Cell and colony structure
G. morbifer are nonsporulating, rod-shaped bacteria measuring 0.7 by 1.8 to 2.0 µm, with circular, pink colonies measuring 1.0 to 1.5 mm in diameter (at 25 degree C and aerobic conditions maintained over the course of a two day period on mannitol-agar) [3]. Some cells stain Gram positive while others stain Gram negative, making this a variable Gram staining bacteria [3].
Metabolism
G. morbifer exhibits aerobic respiration using an Ubiquinol oxidation pathway with oxygen and proton transport [2]. G. morbifer is generally auxotrophic, meaning it is unable to manifest many of its own nutritional requirements—like metabolites and amino acids—for growth, making it a fastidious microbe; however, it is prototrophic for L-aspartate and L-glutamate [2]. This bacteria also is characterized as having an incomplete Coenzyme A biosynthesis [2].
Ecology
G. morbifer G707, originally isolated in Seoul, South Korea, exhibit endosymbiotic extracellular physical interactions, living commensally within the intestinal microflora of the fruit fly Drosophila melanogaster [2]. Despite being described as commensal, the symbiotic relationship between G. morbifer and host is ultimately dependent upon the condition of the host’s immunity; the strain will display dominance when the host’s immune homeostasis is compromised, resulting in pathology and gradual host opportunistic infection [4]. 3.6 to 7.8 is the recognized optimal pH range for growth [3]. The bacteria has been successfully cultured on mannitol-agar plates (up to 3% NaCl) incubated at 25°C, and has also been observed growing on conventional media (e.g., TSA, R2A) with optimal mesophilic growth ranging 25-30°C [3]. G. morbifer is oxidase negative and catalase positive [3].
Pathology
When inhabiting a Drosophila melanogaster host, mesophilic G. morbifer is normally harmless, living commensally with other Drosophila intestinal microbiota [4]. However, when the host’s gut immunity experiences overactivation, G. morbifer becomes dominant, causing apoptosis (programmed cell death) and early termination of the host [4]. Virulence factors associated with G. morbifer's promotion of colonization within its host (and thus, gut pathology) is currently unknown [4]. With G707’s unique characteristic of becoming pathogenic in an immune-compromised host, its genome sequence possesses potentially substantial value in terms of improving scientific understanding of pathogenesis in varying host environs at the bacterial level [4]. While official results have yet to be published, it is assumed that in further exploration of G. morbifer’s role in fruit fly ecology that a relationship between D. melanogaster physiology and its genotype-based commensal gut community of bacterial strains—specifically with G. morbifer—will be confirmed [3].
References
[1] http://www.ncbi.nlm.nih.gov/bioproject/73361; NCBI
[2] http://img.jgi.doe.gov/cgi-bin/w/main.cgi?section=TaxonDetail&page=taxon Detail&taxon_oid=2513237393; Markowitz1, V., Chen, I., Palaniappan, K., Chu, K., Szeto, E., Grechkin, Y., Ratner, A., Jacob, B., Huang, J., Williams, P., Huntermann, M., Anderson, I., Mavromatis, K., Ivanova, N., Kyrpides, N. 2012. IMG: the integrated microbial genomes database and comparative analysis system. [Accessed 22 January 2013].
[3] Roh, S., Nam, Y., Chang, H., Kim, K., Kim, M., Ryu, J., Kim, S., Lee, W., Bee, J. 2008. Phylogenic Characterization of Two Novel Commensal Bacteria Involved with Innate Immune Homeostasis in Drosophila melanogaster.

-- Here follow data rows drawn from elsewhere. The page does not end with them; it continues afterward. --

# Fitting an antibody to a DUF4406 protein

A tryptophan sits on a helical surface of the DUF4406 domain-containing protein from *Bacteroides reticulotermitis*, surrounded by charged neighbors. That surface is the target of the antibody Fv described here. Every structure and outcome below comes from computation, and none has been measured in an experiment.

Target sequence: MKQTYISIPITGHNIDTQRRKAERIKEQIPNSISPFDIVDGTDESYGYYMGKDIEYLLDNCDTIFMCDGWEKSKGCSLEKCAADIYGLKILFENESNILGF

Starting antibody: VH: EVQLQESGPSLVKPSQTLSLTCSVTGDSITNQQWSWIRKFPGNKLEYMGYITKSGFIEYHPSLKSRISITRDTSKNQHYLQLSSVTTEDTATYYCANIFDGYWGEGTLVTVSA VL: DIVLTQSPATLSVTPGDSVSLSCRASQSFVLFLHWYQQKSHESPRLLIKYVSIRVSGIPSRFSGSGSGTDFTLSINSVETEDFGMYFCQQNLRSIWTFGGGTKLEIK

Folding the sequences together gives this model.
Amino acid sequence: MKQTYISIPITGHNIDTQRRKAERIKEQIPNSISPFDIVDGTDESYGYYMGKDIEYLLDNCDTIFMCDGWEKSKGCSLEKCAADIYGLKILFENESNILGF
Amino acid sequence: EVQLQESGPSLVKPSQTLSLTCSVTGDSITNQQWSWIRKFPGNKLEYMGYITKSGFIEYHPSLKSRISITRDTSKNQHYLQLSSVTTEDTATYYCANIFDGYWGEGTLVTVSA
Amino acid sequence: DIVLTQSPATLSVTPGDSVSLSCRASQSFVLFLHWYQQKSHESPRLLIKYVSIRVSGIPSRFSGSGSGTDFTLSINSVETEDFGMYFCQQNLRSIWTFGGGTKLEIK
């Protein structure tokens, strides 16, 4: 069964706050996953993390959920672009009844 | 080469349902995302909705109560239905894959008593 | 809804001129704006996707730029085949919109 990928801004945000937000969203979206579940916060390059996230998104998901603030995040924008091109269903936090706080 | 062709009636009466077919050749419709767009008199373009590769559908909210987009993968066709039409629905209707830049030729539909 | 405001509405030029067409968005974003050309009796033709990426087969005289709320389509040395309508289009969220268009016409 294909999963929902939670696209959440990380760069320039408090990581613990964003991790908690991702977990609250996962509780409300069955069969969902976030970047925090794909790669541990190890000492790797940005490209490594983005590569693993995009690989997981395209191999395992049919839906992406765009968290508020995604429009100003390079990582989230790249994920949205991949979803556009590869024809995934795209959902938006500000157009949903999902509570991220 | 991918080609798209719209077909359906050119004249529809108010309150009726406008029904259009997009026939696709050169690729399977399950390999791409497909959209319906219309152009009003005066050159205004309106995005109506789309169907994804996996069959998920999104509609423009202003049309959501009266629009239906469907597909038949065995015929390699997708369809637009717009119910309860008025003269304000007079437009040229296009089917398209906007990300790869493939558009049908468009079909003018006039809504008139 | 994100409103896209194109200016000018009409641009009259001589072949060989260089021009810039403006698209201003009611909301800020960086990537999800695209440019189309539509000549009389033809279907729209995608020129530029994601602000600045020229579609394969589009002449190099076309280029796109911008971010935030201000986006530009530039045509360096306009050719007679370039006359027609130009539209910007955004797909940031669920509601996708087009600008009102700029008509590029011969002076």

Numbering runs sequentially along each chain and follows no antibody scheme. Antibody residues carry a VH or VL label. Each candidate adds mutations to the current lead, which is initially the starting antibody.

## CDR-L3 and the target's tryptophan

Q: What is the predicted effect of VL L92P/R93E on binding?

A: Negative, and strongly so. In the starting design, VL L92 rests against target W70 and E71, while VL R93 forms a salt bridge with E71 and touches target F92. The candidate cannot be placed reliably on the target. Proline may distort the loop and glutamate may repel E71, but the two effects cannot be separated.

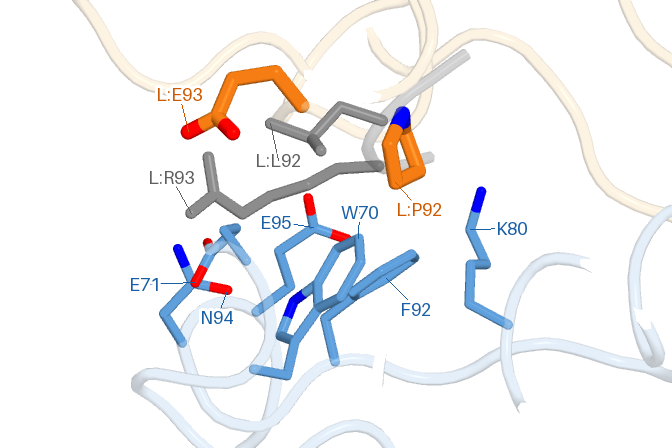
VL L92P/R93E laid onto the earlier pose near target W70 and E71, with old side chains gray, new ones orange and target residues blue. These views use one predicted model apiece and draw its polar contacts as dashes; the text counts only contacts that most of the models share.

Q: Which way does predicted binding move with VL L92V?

Appl Environ Microbio. 74(20): 6171-6177.
[4] Kim, E., Kim, S., Nam, H., Myoung, K., Lee. K., Choi, S., Seo, Y., You, H., Kim, B., Lee, W. 2012. Draft Genome Sequence of Gluconobacter morbifer G707, a Pathogenic Gut Bacterium Isolated from Drosophila melanogaster Intestine. J Bacteriol. 194(5): 1245. Doi: 10.1128/JB.06670-11.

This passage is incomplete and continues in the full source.